» **Data records**:
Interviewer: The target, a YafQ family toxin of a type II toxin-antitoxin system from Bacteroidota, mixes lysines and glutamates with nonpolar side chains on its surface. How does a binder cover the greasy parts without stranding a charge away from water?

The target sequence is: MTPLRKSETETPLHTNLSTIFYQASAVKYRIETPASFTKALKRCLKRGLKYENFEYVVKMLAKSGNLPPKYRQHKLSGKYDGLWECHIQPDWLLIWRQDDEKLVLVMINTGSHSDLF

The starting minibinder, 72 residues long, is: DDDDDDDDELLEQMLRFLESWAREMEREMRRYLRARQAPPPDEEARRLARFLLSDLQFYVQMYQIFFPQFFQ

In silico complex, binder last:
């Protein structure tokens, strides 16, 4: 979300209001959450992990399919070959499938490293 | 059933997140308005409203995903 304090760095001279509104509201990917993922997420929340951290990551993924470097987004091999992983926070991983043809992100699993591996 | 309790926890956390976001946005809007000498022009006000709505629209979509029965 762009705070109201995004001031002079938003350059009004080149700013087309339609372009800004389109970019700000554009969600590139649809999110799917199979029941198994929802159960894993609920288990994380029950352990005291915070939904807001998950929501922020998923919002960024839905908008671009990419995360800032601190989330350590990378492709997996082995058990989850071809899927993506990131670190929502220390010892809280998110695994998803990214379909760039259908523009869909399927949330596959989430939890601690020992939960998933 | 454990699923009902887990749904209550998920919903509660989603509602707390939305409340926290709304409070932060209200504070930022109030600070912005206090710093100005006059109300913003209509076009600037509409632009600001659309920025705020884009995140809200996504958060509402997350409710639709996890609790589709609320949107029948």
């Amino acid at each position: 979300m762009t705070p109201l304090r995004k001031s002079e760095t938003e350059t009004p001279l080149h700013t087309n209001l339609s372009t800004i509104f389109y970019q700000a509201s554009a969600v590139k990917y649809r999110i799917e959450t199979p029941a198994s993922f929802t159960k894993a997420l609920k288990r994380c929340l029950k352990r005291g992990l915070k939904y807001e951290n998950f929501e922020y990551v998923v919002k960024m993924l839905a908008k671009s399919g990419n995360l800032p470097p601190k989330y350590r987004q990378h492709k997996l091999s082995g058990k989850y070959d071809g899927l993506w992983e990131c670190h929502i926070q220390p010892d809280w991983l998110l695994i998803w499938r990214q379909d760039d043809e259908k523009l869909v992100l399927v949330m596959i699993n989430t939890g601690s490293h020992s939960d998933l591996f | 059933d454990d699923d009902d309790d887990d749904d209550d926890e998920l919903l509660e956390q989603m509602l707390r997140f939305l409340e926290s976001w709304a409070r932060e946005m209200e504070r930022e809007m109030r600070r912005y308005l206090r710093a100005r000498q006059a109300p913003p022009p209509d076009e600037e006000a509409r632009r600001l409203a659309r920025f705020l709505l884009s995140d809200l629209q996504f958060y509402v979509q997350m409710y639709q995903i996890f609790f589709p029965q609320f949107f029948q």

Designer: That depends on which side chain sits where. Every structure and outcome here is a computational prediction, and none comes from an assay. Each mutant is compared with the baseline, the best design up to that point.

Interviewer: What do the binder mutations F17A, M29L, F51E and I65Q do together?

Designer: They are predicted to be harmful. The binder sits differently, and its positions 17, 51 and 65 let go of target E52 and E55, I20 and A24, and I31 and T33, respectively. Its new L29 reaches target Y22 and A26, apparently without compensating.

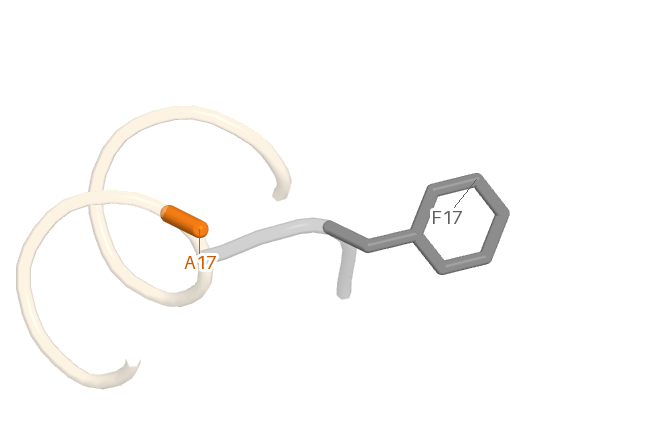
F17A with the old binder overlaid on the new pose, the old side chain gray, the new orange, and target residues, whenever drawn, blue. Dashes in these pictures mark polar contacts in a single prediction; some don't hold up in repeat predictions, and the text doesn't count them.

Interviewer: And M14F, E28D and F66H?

» **Directions**: Transcribe exactly, and only, the lines from the opening line of the records through the line containing "In silico complex, binder".

» **Response to this exercise**:
Interviewer: The target, a YafQ family toxin of a type II toxin-antitoxin system from Bacteroidota, mixes lysines and glutamates with nonpolar side chains on its surface. How does a binder cover the greasy parts without stranding a charge away from water?

The target sequence is: MTPLRKSETETPLHTNLSTIFYQASAVKYRIETPASFTKALKRCLKRGLKYENFEYVVKMLAKSGNLPPKYRQHKLSGKYDGLWECHIQPDWLLIWRQDDEKLVLVMINTGSHSDLF

The starting minibinder, 72 residues long, is: DDDDDDDDELLEQMLRFLESWAREMEREMRRYLRARQAPPPDEEARRLARFLLSDLQFYVQMYQIFFPQFFQ

In silico complex, binder last:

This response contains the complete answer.